*Your objective*. Starting with the line that contains "The starting design was" and stopping after the line that contains "Target sequence, possibly", return each line below exactly as written, with no others.

Records drawn from a dataset:
※ ※ ※

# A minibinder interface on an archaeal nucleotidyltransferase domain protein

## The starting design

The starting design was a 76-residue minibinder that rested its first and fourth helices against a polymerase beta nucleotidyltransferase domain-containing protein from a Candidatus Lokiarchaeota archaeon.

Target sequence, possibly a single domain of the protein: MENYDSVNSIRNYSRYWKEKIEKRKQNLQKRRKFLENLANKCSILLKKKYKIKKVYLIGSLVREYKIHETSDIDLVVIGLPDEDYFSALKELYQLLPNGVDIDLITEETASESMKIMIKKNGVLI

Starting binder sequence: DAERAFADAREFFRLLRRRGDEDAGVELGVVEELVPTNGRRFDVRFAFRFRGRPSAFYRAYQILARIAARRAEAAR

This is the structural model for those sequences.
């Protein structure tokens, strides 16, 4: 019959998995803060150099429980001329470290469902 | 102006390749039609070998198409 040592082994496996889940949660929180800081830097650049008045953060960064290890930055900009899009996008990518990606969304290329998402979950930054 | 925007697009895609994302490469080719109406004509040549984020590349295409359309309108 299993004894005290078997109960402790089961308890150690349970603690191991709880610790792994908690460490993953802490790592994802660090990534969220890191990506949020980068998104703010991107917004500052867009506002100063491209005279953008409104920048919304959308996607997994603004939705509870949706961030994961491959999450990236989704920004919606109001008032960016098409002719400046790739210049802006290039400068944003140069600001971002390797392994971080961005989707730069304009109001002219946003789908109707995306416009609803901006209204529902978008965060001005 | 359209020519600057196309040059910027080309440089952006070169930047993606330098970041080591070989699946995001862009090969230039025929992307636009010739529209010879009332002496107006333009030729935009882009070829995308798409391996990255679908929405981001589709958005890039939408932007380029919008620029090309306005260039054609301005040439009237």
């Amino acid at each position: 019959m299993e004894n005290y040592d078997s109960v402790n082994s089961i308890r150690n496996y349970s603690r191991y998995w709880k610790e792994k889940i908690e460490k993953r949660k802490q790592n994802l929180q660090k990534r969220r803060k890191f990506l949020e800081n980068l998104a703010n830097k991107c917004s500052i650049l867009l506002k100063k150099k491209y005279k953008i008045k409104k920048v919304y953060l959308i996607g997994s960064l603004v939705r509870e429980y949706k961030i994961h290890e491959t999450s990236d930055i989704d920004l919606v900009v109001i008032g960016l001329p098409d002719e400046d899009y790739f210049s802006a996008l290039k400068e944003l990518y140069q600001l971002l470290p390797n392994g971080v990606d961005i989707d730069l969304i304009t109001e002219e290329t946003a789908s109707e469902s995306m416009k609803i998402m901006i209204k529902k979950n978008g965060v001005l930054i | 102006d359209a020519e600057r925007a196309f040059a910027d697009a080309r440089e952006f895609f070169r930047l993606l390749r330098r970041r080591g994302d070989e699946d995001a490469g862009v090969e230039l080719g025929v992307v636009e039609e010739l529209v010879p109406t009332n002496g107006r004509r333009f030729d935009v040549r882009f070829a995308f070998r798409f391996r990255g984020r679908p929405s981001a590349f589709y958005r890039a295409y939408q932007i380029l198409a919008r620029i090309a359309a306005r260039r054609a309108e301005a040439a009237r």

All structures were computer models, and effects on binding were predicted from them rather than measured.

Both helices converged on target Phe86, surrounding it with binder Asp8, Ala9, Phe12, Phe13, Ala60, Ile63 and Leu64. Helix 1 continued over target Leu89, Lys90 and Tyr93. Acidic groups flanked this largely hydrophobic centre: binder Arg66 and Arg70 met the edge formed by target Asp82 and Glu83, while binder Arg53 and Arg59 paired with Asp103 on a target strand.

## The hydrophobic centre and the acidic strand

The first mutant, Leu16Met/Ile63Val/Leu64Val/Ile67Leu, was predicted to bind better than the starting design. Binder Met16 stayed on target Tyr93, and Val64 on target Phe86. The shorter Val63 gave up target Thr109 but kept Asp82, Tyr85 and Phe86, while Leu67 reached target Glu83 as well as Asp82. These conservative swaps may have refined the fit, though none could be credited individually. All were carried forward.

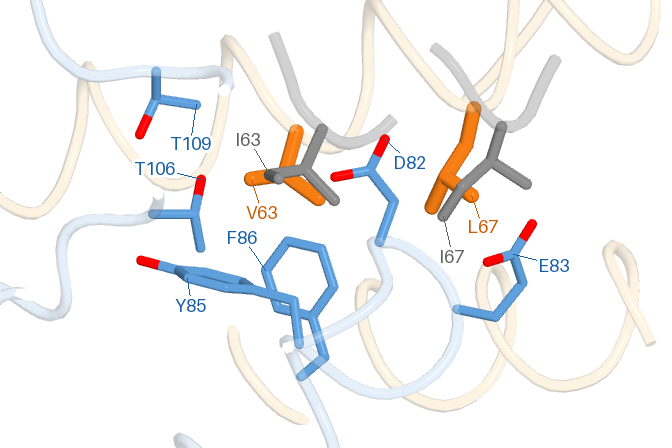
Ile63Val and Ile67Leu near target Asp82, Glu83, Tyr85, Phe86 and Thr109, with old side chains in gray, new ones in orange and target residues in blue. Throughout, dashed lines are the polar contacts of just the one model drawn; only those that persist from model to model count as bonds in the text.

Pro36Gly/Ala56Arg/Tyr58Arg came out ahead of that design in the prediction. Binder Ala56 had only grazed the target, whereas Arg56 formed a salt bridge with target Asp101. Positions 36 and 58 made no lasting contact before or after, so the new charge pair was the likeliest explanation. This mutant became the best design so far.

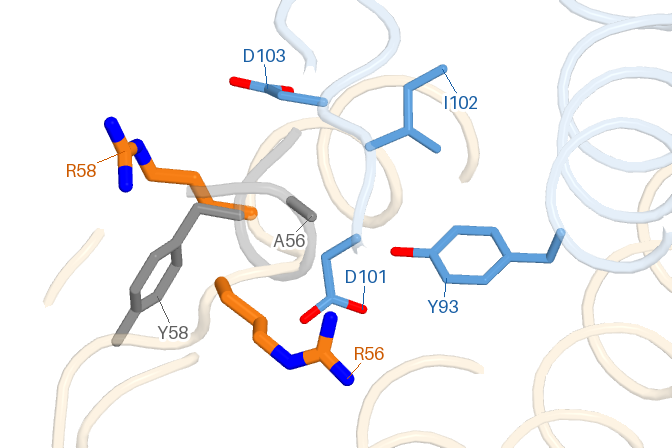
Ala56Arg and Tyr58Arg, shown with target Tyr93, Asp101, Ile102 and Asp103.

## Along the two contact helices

※ ※ ※

*Final answer*.
The starting design was a 76-residue minibinder that rested its first and fourth helices against a polymerase beta nucleotidyltransferase domain-containing protein from a Candidatus Lokiarchaeota archaeon.

Target sequence, possibly a single domain of the protein: MENYDSVNSIRNYSRYWKEKIEKRKQNLQKRRKFLENLANKCSILLKKKYKIKKVYLIGSLVREYKIHETSDIDLVVIGLPDEDYFSALKELYQLLPNGVDIDLITEETASESMKIMIKKNGVLI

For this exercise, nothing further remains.